## ACTIVITY
All records are to be printed again exactly as they appear.

## RECORDED INFORMATION
Segment Open
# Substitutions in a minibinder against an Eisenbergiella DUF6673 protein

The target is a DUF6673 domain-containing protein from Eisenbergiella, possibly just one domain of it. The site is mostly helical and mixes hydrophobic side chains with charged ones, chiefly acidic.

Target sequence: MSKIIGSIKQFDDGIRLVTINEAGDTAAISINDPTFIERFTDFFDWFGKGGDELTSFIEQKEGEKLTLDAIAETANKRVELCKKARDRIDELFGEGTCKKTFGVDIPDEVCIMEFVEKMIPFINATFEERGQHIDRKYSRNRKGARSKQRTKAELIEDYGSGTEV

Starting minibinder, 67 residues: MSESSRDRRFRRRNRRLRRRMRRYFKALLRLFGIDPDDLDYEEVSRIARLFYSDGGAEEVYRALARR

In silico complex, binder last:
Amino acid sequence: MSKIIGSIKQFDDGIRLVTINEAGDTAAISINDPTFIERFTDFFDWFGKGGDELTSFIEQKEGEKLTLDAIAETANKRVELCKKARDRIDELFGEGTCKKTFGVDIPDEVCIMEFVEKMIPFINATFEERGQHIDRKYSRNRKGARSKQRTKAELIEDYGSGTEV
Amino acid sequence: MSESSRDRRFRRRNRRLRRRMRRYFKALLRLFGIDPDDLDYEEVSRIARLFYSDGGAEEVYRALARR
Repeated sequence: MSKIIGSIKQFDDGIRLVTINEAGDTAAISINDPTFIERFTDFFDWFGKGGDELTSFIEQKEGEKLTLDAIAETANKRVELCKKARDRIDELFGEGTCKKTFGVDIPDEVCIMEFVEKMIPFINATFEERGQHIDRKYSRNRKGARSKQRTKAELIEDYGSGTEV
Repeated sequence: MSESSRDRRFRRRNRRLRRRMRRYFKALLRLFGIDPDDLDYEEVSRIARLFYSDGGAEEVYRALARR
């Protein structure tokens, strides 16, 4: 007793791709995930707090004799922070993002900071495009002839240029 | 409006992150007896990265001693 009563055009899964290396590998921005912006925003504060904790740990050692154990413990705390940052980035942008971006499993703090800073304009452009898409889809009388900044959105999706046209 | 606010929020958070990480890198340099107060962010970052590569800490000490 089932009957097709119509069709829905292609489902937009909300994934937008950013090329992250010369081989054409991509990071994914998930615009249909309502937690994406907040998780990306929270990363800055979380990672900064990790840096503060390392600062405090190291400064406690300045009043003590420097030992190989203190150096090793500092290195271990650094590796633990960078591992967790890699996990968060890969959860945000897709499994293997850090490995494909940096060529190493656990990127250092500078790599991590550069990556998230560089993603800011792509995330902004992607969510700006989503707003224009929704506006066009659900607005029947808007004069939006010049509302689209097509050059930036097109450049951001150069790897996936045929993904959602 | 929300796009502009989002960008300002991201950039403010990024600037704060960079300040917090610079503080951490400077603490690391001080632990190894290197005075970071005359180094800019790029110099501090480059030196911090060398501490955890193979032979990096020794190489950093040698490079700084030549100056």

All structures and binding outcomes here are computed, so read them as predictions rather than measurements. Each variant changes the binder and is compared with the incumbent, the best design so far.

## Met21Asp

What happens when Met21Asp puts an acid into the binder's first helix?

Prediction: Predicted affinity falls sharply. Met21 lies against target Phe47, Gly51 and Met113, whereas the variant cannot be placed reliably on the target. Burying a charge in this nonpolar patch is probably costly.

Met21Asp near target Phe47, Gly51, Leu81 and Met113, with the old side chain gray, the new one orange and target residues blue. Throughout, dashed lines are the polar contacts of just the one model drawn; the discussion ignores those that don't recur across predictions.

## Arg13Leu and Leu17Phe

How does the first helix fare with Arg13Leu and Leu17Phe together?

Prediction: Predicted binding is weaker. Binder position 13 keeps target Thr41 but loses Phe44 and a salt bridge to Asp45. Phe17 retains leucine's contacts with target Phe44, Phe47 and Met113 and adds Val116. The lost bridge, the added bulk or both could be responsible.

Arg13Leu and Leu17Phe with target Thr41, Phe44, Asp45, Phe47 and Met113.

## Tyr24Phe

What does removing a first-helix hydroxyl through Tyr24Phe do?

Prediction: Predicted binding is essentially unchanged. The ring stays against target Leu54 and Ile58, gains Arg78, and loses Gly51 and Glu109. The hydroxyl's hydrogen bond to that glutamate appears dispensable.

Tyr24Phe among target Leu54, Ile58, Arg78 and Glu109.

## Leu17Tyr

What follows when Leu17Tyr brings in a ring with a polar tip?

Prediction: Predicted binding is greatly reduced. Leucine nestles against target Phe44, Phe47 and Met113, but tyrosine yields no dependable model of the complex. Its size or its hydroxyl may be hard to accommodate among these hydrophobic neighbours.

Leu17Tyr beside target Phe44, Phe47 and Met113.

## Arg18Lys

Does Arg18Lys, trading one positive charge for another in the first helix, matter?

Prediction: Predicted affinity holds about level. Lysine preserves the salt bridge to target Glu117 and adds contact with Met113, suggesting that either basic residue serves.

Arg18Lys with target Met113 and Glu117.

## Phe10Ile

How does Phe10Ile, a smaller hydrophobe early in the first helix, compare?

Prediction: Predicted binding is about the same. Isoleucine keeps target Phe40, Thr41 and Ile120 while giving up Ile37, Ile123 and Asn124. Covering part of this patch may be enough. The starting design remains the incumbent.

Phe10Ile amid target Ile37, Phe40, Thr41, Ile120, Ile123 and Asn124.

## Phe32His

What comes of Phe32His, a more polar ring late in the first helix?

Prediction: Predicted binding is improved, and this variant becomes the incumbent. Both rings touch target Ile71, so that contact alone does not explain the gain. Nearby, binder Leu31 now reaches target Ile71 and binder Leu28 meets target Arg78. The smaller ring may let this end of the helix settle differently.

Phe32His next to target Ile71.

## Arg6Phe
Segment Closed
## ANSWER
# Substitutions in a minibinder against an Eisenbergiella DUF6673 protein

The target is a DUF6673 domain-containing protein from Eisenbergiella, possibly just one domain of it. The site is mostly helical and mixes hydrophobic side chains with charged ones, chiefly acidic.

Target sequence: MSKIIGSIKQFDDGIRLVTINEAGDTAAISINDPTFIERFTDFFDWFGKGGDELTSFIEQKEGEKLTLDAIAETANKRVELCKKARDRIDELFGEGTCKKTFGVDIPDEVCIMEFVEKMIPFINATFEERGQHIDRKYSRNRKGARSKQRTKAELIEDYGSGTEV

Starting minibinder, 67 residues: MSESSRDRRFRRRNRRLRRRMRRYFKALLRLFGIDPDDLDYEEVSRIARLFYSDGGAEEVYRALARR

In silico complex, binder last:
Amino acid sequence: MSKIIGSIKQFDDGIRLVTINEAGDTAAISINDPTFIERFTDFFDWFGKGGDELTSFIEQKEGEKLTLDAIAETANKRVELCKKARDRIDELFGEGTCKKTFGVDIPDEVCIMEFVEKMIPFINATFEERGQHIDRKYSRNRKGARSKQRTKAELIEDYGSGTEV
Amino acid sequence: MSESSRDRRFRRRNRRLRRRMRRYFKALLRLFGIDPDDLDYEEVSRIARLFYSDGGAEEVYRALARR
Repeated sequence: MSKIIGSIKQFDDGIRLVTINEAGDTAAISINDPTFIERFTDFFDWFGKGGDELTSFIEQKEGEKLTLDAIAETANKRVELCKKARDRIDELFGEGTCKKTFGVDIPDEVCIMEFVEKMIPFINATFEERGQHIDRKYSRNRKGARSKQRTKAELIEDYGSGTEV
Repeated sequence: MSESSRDRRFRRRNRRLRRRMRRYFKALLRLFGIDPDDLDYEEVSRIARLFYSDGGAEEVYRALARR
């Protein structure tokens, strides 16, 4: 007793791709995930707090004799922070993002900071495009002839240029 | 409006992150007896990265001693 009563055009899964290396590998921005912006925003504060904790740990050692154990413990705390940052980035942008971006499993703090800073304009452009898409889809009388900044959105999706046209 | 606010929020958070990480890198340099107060962010970052590569800490000490 089932009957097709119509069709829905292609489902937009909300994934937008950013090329992250010369081989054409991509990071994914998930615009249909309502937690994406907040998780990306929270990363800055979380990672900064990790840096503060390392600062405090190291400064406690300045009043003590420097030992190989203190150096090793500092290195271990650094590796633990960078591992967790890699996990968060890969959860945000897709499994293997850090490995494909940096060529190493656990990127250092500078790599991590550069990556998230560089993603800011792509995330902004992607969510700006989503707003224009929704506006066009659900607005029947808007004069939006010049509302689209097509050059930036097109450049951001150069790897996936045929993904959602 | 929300796009502009989002960008300002991201950039403010990024600037704060960079300040917090610079503080951490400077603490690391001080632990190894290197005075970071005359180094800019790029110099501090480059030196911090060398501490955890193979032979990096020794190489950093040698490079700084030549100056």

All structures and binding outcomes here are computed, so read them as predictions rather than measurements. Each variant changes the binder and is compared with the incumbent, the best design so far.

## Met21Asp

What happens when Met21Asp puts an acid into the binder's first helix?

Prediction: Predicted affinity falls sharply. Met21 lies against target Phe47, Gly51 and Met113, whereas the variant cannot be placed reliably on the target. Burying a charge in this nonpolar patch is probably costly.

Met21Asp near target Phe47, Gly51, Leu81 and Met113, with the old side chain gray, the new one orange and target residues blue. Throughout, dashed lines are the polar contacts of just the one model drawn; the discussion ignores those that don't recur across predictions.

## Arg13Leu and Leu17Phe

How does the first helix fare with Arg13Leu and Leu17Phe together?

Prediction: Predicted binding is weaker. Binder position 13 keeps target Thr41 but loses Phe44 and a salt bridge to Asp45. Phe17 retains leucine's contacts with target Phe44, Phe47 and Met113 and adds Val116. The lost bridge, the added bulk or both could be responsible.

Arg13Leu and Leu17Phe with target Thr41, Phe44, Asp45, Phe47 and Met113.

## Tyr24Phe

What does removing a first-helix hydroxyl through Tyr24Phe do?

Prediction: Predicted binding is essentially unchanged. The ring stays against target Leu54 and Ile58, gains Arg78, and loses Gly51 and Glu109. The hydroxyl's hydrogen bond to that glutamate appears dispensable.

Tyr24Phe among target Leu54, Ile58, Arg78 and Glu109.

## Leu17Tyr

What follows when Leu17Tyr brings in a ring with a polar tip?

Prediction: Predicted binding is greatly reduced. Leucine nestles against target Phe44, Phe47 and Met113, but tyrosine yields no dependable model of the complex. Its size or its hydroxyl may be hard to accommodate among these hydrophobic neighbours.

Leu17Tyr beside target Phe44, Phe47 and Met113.

## Arg18Lys

Does Arg18Lys, trading one positive charge for another in the first helix, matter?

Prediction: Predicted affinity holds about level. Lysine preserves the salt bridge to target Glu117 and adds contact with Met113, suggesting that either basic residue serves.

Arg18Lys with target Met113 and Glu117.

## Phe10Ile

How does Phe10Ile, a smaller hydrophobe early in the first helix, compare?

Prediction: Predicted binding is about the same. Isoleucine keeps target Phe40, Thr41 and Ile120 while giving up Ile37, Ile123 and Asn124. Covering part of this patch may be enough. The starting design remains the incumbent.

Phe10Ile amid target Ile37, Phe40, Thr41, Ile120, Ile123 and Asn124.

## Phe32His

What comes of Phe32His, a more polar ring late in the first helix?

Prediction: Predicted binding is improved, and this variant becomes the incumbent. Both rings touch target Ile71, so that contact alone does not explain the gain. Nearby, binder Leu31 now reaches target Ile71 and binder Leu28 meets target Arg78. The smaller ring may let this end of the helix settle differently.

Phe32His next to target Ile71.

## Arg6Phe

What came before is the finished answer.